In DoD systems, the separation kernel is used to help provide domain isolation for applications running at different security levels on a single hardware system, and protected domains from seeing each other’s data, network and applications.

Adding virtualization to an embedded system is now particularly interesting as more embedded processors contain two or more cores, and using virtualization is a good way of segmenting a multi-core system in an efficient way, and offer consolidation of multiple physical systems onto a single multi-core system.

A flexible separation kernel/hypervisor solution will allow the embedded developer to look at the requirements of each guest OS, and allocate the appropriate number of processors. This could involve sharing processors across multiple OSes, dedicating a single core to a single OS, and allowing OSes that support symmetric multi-processing to access multiple cores.

As embedded systems use more traditional computer OSes and then link to the open internet, then they are every bit as vulnerable to stealthy cyber threats as our normal computers. However, unlike our normal computers, these embedded devices could be controlling our critical infrastructure and when infected, could pose a dramatic security breach affecting even nation states.

The latest super stealth cyber weapons include rootkits and bootkits that infect the system below the OS, residing on hard disks, in devices or in memory and wait for instructions from a command and control center communicating over the internet before actually starting the attack. Traditional network and endpoint protections are quite poor at detecting them, and general purpose operating systems are very susceptible to them, hence our new connected embedded systems are vulnerable to them.

The LynxSecure separation kernel/hypervisor from LynuxWorks is now armed with a rootkit detection feature that has been designed to detect and alert when the rootkit has entered the system and is looking for a place to hide itself.

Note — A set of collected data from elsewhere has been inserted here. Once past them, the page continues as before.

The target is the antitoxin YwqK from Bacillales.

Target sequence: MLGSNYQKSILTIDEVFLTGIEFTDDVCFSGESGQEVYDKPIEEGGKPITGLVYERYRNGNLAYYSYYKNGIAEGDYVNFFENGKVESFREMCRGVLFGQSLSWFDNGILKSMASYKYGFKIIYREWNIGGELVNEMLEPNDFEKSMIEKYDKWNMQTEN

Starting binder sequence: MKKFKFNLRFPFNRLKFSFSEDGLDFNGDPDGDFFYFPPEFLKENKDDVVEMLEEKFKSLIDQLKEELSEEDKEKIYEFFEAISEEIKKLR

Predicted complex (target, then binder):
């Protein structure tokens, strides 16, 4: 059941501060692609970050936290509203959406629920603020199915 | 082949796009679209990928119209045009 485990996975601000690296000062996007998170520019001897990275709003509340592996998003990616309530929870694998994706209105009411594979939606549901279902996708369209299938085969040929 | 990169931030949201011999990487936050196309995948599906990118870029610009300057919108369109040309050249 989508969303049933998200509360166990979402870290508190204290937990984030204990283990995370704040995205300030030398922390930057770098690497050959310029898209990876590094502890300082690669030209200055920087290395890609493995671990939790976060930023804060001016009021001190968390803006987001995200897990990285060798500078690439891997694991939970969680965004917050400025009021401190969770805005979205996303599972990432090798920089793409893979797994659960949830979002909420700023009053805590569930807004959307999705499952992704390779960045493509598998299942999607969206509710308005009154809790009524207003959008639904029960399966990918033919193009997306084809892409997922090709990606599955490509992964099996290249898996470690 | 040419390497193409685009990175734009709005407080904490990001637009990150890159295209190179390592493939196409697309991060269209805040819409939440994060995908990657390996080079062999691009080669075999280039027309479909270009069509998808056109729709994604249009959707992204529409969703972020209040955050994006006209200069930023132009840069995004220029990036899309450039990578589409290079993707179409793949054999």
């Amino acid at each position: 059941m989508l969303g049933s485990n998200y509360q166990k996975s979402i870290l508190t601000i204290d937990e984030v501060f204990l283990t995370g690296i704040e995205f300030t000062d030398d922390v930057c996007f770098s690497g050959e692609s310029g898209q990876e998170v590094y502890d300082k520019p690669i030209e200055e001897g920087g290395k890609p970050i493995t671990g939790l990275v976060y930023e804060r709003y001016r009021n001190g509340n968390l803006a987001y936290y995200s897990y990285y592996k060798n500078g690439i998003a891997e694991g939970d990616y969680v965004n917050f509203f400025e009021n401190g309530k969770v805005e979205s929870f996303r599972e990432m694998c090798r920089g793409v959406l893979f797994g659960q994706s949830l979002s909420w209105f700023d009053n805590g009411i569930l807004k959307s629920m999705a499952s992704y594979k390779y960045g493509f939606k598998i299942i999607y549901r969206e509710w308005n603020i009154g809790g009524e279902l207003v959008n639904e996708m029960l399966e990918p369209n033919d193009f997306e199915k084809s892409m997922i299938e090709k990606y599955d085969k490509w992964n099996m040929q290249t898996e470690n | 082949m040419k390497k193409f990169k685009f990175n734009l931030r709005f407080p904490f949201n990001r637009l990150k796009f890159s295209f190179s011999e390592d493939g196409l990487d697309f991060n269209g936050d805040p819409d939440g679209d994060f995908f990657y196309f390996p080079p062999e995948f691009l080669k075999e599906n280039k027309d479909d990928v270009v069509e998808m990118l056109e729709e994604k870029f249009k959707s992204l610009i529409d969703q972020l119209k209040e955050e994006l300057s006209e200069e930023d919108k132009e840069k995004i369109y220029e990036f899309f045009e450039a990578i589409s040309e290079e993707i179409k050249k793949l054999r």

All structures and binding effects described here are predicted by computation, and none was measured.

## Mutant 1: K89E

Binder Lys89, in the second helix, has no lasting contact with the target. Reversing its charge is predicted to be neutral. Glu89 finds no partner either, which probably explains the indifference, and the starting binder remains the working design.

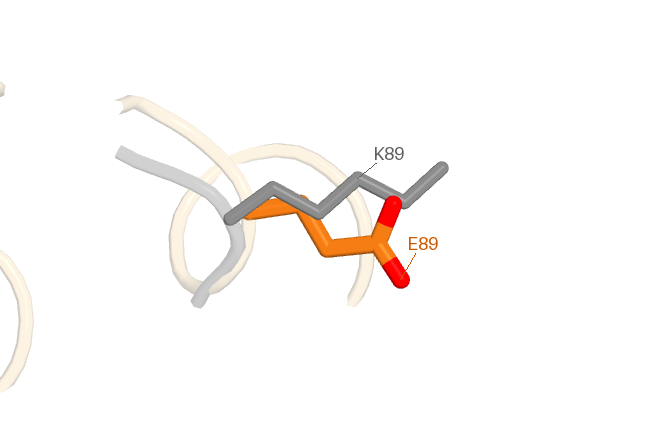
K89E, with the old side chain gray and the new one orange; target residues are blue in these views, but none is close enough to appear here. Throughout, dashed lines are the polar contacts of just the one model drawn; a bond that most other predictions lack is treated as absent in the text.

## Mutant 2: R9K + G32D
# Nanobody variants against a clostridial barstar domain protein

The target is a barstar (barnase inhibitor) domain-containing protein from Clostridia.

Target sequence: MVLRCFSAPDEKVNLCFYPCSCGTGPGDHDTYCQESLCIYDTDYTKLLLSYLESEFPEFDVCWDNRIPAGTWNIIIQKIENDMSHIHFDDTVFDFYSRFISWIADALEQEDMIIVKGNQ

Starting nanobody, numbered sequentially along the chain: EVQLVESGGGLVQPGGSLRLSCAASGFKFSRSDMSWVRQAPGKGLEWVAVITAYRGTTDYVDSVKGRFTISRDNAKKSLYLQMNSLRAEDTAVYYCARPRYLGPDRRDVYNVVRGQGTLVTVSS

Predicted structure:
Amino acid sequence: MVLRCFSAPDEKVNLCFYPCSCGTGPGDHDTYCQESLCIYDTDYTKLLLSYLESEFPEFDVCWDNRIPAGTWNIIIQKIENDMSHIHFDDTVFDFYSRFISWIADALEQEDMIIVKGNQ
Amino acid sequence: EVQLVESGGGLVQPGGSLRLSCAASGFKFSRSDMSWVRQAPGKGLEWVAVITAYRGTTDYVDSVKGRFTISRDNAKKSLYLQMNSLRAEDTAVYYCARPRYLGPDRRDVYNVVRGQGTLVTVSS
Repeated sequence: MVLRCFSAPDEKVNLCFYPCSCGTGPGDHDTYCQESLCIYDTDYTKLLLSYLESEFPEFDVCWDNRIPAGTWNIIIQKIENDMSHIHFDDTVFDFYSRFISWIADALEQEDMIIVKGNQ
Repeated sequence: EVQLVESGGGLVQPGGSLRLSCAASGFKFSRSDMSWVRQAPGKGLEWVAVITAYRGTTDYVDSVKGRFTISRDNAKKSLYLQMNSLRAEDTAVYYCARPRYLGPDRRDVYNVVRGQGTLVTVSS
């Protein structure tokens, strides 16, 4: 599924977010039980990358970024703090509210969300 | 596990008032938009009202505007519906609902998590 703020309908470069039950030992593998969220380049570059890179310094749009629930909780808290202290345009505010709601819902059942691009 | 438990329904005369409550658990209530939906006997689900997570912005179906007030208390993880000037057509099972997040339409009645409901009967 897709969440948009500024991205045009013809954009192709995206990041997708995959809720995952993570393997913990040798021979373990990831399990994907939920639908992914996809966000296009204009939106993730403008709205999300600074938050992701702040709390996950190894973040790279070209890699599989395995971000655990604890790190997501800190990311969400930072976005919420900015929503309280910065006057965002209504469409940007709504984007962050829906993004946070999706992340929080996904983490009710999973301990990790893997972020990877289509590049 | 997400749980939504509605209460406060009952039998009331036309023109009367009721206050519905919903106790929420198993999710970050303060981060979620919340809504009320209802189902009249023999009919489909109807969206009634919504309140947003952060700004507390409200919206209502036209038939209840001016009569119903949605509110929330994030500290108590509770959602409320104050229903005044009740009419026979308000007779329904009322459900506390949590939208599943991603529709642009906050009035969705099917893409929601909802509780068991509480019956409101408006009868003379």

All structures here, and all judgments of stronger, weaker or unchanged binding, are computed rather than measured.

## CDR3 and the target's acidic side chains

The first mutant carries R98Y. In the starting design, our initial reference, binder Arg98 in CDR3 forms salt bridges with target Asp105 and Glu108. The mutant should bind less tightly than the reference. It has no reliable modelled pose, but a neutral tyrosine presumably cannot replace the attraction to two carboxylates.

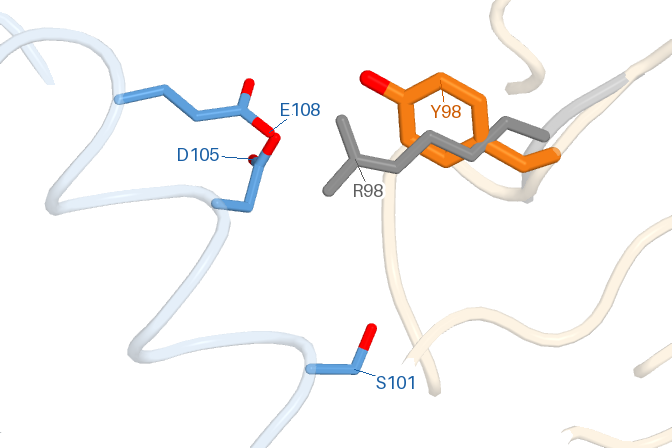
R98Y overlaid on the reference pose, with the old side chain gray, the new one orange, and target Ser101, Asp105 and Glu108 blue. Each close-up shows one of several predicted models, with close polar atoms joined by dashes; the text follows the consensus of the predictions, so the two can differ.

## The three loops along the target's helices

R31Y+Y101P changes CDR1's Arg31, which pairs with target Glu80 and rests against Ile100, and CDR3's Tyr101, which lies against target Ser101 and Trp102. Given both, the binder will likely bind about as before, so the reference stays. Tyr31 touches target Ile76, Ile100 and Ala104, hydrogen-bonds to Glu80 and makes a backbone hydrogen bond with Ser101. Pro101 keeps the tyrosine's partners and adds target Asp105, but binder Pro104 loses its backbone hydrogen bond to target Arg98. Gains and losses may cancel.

In conclusion, the propagation of connected embedded systems, as predicted as part of the “internet of things” is opening up a potential security hole for cyber criminals and cyber terrorists to take advantage of. Embedded developers now have new military-grade tools available to design security into their devices at the RTOS level as well as by using a secure separation kernel/hypervisor. For smart devices, these threats can be mitigated and detected long before the attack has really started.

John Blevins is the director of product marketing at LynuxWorks.